清脆的鈴聲之中,簾子被緩緩的拉開,幾位蒙著面紗穿著束腰抹胸綵衣的女子,先是挪到了車轅邊兒,然後趴在了健壯的婦人身上。
一個個的女子,就這樣被健壯的女子,背進了酒樓送往二樓雅間。
老爺子朱允熥爺倆的目光,從頭盯到尾。
“堂子姑娘出局?”老爺子自言自語道,“這是?”
朱允熥笑著低聲道,“就是青樓女子出來陪客人喝花酒!”
“哈,玩的是夠花花!”老爺子目光依舊看著從馬車中下來的青樓女子,跟隨著她們的身影,然後忽然瞥了朱允熥一眼,“你會的挺多呀?這都知道?你跟學的?你去過?”
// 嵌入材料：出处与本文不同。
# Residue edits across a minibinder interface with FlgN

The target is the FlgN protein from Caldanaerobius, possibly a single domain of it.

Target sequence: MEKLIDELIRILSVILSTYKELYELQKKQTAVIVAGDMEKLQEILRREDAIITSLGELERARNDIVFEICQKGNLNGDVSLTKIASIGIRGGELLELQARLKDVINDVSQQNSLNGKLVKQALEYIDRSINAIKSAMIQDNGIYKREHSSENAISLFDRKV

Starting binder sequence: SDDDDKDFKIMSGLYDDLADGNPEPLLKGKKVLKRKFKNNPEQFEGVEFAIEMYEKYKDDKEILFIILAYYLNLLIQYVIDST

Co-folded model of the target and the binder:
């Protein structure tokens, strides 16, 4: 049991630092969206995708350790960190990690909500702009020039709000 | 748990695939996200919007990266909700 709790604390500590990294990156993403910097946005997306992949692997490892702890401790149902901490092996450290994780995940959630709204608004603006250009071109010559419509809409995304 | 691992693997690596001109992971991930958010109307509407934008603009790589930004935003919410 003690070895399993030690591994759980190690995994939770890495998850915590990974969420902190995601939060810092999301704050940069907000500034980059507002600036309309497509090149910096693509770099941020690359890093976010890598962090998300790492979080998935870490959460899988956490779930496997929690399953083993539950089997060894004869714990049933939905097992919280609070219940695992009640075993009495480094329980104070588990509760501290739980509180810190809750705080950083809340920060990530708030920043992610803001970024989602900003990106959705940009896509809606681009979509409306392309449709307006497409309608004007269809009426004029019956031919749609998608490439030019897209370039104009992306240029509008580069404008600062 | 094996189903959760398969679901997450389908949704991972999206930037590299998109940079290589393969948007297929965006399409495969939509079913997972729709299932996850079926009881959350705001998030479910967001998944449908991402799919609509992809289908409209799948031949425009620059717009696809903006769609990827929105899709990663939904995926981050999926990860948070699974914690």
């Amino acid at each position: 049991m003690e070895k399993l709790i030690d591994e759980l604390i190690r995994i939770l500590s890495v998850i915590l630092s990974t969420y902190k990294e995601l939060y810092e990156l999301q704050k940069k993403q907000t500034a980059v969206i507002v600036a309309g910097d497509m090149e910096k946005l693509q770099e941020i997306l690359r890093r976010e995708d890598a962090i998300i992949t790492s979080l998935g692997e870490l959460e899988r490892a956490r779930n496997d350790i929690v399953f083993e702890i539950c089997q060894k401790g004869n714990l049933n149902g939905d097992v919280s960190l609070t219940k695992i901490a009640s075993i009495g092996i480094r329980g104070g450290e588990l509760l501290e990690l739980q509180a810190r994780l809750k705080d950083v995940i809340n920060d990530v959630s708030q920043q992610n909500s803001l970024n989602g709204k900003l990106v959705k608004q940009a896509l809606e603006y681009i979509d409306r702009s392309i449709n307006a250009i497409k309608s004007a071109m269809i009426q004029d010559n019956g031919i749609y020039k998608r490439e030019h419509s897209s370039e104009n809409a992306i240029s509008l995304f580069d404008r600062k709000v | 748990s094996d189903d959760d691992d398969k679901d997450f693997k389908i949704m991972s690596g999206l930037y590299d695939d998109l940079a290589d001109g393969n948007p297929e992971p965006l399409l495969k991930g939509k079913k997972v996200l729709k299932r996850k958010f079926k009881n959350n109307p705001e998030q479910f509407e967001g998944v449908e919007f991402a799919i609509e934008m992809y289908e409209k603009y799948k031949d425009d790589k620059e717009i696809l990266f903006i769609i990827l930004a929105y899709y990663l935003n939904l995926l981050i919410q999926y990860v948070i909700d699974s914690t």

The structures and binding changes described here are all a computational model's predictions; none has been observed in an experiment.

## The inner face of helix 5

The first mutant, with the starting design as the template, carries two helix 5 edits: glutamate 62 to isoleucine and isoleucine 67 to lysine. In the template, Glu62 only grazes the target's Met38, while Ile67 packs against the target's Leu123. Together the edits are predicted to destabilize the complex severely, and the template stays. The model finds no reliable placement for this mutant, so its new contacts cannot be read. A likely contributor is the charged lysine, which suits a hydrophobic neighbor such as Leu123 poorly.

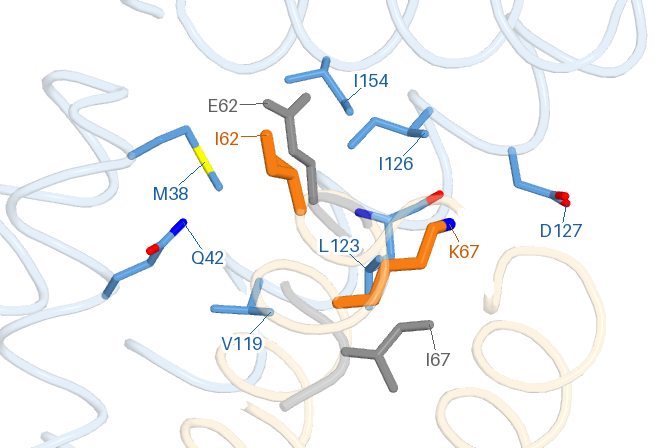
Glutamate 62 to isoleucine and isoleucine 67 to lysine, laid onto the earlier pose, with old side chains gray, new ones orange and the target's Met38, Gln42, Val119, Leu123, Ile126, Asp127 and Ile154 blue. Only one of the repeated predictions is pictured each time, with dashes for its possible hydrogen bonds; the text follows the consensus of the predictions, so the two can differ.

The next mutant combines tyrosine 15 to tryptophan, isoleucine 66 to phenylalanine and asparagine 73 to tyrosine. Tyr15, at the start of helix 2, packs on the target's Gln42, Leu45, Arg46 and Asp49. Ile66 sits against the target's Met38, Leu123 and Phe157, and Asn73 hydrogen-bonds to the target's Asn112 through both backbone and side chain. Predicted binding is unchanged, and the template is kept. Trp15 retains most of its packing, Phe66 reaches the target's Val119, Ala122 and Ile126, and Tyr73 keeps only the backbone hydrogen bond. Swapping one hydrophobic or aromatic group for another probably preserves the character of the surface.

朱允熥一窘,“呃孫兒也是聽李景隆說過那麼一嘴!”然後,目光看向李景隆。
後者馬上心領神會,笑道,“是小人有一次陪少東家出門溜達時,順嘴說了一次!”
“不教點好!”老爺子橫了他一眼,“若是以後讓咱知道了,你帶咱大孫去那種地方,小心你的狗腿!”說著,目光跟隨最後一個青樓女子上樓,還抻著脖子看看,“出局?這詞新鮮啊!”
“皇爺爺!”朱允熥低聲笑道,“您老沒聽過這詞兒?”
“哼,咱這輩子啥事都幹過,唯獨沒去過哪地方。”老爺子哼道,“色是刮骨刀啊!再說了,咱總覺得那地方埋汰!”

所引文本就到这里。